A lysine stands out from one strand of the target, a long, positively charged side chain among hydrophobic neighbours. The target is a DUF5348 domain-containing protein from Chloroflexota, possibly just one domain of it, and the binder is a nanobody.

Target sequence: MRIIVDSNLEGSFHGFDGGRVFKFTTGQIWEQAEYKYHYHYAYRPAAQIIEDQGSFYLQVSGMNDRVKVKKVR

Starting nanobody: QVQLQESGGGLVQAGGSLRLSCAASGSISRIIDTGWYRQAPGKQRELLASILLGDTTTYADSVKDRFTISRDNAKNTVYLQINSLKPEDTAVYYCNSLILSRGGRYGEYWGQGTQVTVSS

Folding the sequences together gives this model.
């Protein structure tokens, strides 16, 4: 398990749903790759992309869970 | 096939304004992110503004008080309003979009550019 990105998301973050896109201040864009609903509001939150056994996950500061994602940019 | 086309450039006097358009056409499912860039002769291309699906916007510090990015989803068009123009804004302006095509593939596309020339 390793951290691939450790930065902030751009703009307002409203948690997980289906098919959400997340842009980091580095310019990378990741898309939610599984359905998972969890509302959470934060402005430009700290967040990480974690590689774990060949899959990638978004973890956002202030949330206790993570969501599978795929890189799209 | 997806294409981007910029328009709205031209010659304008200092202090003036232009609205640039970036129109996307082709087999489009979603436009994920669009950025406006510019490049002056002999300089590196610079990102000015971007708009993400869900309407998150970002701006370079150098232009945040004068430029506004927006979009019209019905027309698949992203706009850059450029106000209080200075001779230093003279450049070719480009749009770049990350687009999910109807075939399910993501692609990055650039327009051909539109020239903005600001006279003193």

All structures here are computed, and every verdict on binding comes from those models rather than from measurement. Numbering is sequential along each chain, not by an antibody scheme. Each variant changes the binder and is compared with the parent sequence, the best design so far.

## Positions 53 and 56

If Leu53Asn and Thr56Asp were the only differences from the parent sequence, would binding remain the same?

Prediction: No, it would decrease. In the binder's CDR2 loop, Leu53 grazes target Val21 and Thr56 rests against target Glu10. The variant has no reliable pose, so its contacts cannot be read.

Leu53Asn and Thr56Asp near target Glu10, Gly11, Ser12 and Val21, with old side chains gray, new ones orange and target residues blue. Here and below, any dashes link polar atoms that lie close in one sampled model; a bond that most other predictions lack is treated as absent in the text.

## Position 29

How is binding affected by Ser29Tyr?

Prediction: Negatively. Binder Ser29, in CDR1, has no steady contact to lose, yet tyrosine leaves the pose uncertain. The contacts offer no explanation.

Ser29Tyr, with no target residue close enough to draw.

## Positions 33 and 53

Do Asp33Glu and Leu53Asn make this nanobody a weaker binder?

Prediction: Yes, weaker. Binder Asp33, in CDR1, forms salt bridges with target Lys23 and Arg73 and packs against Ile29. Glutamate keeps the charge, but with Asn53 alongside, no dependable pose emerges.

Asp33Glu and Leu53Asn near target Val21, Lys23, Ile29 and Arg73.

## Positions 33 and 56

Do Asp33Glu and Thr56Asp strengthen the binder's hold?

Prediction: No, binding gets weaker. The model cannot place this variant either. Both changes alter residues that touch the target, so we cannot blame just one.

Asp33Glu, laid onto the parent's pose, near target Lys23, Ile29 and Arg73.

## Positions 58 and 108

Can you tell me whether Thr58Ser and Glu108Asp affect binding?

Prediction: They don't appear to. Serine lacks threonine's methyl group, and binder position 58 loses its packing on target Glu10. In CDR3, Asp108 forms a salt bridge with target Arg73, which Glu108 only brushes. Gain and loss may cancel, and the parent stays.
==
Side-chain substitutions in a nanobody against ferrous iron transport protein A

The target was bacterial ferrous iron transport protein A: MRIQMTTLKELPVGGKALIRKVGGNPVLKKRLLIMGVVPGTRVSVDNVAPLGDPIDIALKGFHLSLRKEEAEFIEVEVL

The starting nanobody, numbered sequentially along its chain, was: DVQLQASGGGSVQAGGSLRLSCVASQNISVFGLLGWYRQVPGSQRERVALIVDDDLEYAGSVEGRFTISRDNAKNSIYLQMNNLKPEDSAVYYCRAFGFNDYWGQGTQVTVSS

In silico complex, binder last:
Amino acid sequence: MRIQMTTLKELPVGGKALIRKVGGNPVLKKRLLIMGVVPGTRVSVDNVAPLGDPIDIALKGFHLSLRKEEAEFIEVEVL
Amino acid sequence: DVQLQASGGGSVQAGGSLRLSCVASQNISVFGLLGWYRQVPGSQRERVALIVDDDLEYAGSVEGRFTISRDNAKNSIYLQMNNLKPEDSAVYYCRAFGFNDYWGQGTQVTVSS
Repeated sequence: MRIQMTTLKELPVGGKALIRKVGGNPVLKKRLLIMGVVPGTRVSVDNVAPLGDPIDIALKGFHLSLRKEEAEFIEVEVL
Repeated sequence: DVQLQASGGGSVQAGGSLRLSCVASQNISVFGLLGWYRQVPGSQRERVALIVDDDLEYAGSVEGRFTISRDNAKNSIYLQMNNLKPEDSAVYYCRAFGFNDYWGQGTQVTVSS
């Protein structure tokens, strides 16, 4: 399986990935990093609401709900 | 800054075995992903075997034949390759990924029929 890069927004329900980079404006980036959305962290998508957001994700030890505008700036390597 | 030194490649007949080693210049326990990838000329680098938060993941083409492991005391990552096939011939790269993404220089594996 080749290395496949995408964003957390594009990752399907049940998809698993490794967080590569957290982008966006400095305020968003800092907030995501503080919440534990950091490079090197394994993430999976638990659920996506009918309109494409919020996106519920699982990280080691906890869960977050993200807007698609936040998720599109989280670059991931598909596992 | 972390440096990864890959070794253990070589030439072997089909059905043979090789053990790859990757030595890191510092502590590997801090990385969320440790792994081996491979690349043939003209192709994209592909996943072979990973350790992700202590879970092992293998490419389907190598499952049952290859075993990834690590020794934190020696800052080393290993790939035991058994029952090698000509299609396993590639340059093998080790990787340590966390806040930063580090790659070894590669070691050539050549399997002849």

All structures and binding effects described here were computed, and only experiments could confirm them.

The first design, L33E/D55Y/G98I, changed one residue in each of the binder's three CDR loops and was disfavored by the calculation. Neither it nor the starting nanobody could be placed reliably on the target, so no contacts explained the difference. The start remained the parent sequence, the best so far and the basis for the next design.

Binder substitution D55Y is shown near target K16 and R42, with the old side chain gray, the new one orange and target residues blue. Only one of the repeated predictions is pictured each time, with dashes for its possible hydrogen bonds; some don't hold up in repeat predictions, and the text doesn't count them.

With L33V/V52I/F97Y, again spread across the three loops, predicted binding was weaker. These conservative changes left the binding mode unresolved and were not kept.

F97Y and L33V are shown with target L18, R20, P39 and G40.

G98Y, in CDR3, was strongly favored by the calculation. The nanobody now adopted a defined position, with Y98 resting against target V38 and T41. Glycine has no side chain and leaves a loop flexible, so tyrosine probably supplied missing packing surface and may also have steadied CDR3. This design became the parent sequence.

Your objective> Copy the entries above exactly, but only from the line holding "Prediction: No, it" through the line holding "Prediction: They don't", both included.

Written answer>
Prediction: No, it would decrease. In the binder's CDR2 loop, Leu53 grazes target Val21 and Thr56 rests against target Glu10. The variant has no reliable pose, so its contacts cannot be read.

Leu53Asn and Thr56Asp near target Glu10, Gly11, Ser12 and Val21, with old side chains gray, new ones orange and target residues blue. Here and below, any dashes link polar atoms that lie close in one sampled model; a bond that most other predictions lack is treated as absent in the text.

## Position 29

How is binding affected by Ser29Tyr?

Prediction: Negatively. Binder Ser29, in CDR1, has no steady contact to lose, yet tyrosine leaves the pose uncertain. The contacts offer no explanation.

Ser29Tyr, with no target residue close enough to draw.

## Positions 33 and 53

Do Asp33Glu and Leu53Asn make this nanobody a weaker binder?

Prediction: Yes, weaker. Binder Asp33, in CDR1, forms salt bridges with target Lys23 and Arg73 and packs against Ile29. Glutamate keeps the charge, but with Asn53 alongside, no dependable pose emerges.

Asp33Glu and Leu53Asn near target Val21, Lys23, Ile29 and Arg73.

## Positions 33 and 56

Do Asp33Glu and Thr56Asp strengthen the binder's hold?

Prediction: No, binding gets weaker. The model cannot place this variant either. Both changes alter residues that touch the target, so we cannot blame just one.

Asp33Glu, laid onto the parent's pose, near target Lys23, Ile29 and Arg73.

## Positions 58 and 108

Can you tell me whether Thr58Ser and Glu108Asp affect binding?

Prediction: They don't appear to. Serine lacks threonine's methyl group, and binder position 58 loses its packing on target Glu10. In CDR3, Asp108 forms a salt bridge with target Arg73, which Glu108 only brushes. Gain and loss may cancel, and the parent stays.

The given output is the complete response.